Figure 11.4: Sampling distribution under the alternative hypothesis, for a population parameter value of θ=0.55. A reasonable proportion of the distribution lies in the rejection region.

Let’s take a moment to think about what a Type II error actually is. A Type II error occurs when the alternative hypothesis is true, but we are nevertheless unable to reject the null hypothesis. Ideally, we’d be able to calculate a single number β that tells us the Type II error rate, in the same way that we can set α=.05 for the Type I error rate. Unfortunately, this is a lot trickier to do. To see this, notice that in my ESP study the alternative hypothesis actually corresponds to lots of possible values of θ. In fact, the alternative hypothesis corresponds to every value of θ except 0.5. Let’s suppose that the true probability of someone choosing the correct response is 55% (i.e., θ=.55).
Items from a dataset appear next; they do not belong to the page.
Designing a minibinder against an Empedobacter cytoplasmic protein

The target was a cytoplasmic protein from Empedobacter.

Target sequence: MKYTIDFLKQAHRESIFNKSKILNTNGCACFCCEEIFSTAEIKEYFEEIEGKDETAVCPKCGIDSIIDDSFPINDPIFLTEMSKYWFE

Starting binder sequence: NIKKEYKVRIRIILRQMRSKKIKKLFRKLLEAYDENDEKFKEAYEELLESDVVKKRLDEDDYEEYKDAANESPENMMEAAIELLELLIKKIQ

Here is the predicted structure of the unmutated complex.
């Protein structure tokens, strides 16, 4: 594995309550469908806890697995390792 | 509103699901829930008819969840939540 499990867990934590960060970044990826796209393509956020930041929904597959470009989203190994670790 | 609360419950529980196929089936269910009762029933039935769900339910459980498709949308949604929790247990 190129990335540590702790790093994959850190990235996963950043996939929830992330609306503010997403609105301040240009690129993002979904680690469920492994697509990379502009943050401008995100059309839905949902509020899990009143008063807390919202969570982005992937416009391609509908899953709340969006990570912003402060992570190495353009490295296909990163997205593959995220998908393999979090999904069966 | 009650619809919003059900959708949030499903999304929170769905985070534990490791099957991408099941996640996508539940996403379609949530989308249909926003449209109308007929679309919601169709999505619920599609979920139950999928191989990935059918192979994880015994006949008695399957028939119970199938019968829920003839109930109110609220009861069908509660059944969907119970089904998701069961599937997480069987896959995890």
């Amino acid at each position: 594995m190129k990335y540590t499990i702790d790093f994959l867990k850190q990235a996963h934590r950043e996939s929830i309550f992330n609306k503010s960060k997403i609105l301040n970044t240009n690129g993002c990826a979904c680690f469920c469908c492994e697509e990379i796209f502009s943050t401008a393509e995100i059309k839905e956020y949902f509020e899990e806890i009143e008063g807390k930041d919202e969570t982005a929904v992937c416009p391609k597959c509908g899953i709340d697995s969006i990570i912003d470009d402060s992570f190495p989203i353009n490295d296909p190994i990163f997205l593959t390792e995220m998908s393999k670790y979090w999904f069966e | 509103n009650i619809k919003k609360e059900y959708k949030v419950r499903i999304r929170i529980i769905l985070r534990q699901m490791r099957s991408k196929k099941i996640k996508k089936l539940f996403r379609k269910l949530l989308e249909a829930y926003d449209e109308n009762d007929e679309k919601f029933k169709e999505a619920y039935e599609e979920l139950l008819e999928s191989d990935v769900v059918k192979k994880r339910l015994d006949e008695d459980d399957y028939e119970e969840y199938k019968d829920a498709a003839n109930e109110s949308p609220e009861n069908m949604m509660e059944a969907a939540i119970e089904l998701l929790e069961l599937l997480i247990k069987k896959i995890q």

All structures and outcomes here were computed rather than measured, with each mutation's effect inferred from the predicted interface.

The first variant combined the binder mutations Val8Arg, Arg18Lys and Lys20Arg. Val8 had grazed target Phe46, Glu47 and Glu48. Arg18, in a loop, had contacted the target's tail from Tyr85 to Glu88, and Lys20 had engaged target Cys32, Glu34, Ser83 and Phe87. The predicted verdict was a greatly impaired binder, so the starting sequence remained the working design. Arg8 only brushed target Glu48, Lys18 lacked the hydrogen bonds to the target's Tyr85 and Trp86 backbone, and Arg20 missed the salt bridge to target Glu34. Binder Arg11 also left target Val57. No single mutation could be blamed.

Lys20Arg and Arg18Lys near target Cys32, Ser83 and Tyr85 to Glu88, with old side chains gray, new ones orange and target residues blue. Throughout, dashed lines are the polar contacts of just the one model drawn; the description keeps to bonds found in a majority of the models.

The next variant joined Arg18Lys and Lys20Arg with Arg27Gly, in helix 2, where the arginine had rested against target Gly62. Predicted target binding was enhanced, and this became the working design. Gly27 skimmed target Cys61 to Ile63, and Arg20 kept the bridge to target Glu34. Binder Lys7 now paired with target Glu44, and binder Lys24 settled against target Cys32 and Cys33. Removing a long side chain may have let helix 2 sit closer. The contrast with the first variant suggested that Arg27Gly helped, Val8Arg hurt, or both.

If so, then the true sampling distribution for X is not the same one that the null hypothesis predicts: the most likely value for X is now 55 out of 100. Not only that, the whole sampling distribution has now shifted, as shown in Figure 11.4. The critical regions, of course, do not change: by definition, the critical regions are based on what the null hypothesis predicts. What we’re seeing in this figure is the fact that when the null hypothesis is wrong, a much larger proportion of the sampling distribution distribution falls in the critical region. And of course that’s what should happen: the probability of rejecting the null hypothesis is larger when the null hypothesis is actually false! However θ=.55 is not the only possibility consistent with the alternative hypothesis. Let’s instead suppose that the true value of θ is actually 0.7. What happens to the sampling distribution when this occurs? The answer, shown in Figure 11.5, is that almost the entirety of the sampling distribution has now moved into the critical region. Therefore, if θ=0.7 the probability of us correctly rejecting the null hypothesis (i.e., the power of the test) is much larger than if θ=0.55. In short, while θ=.55 and θ=.70 are both part of the alternative hypothesis, the Type II error rate is different.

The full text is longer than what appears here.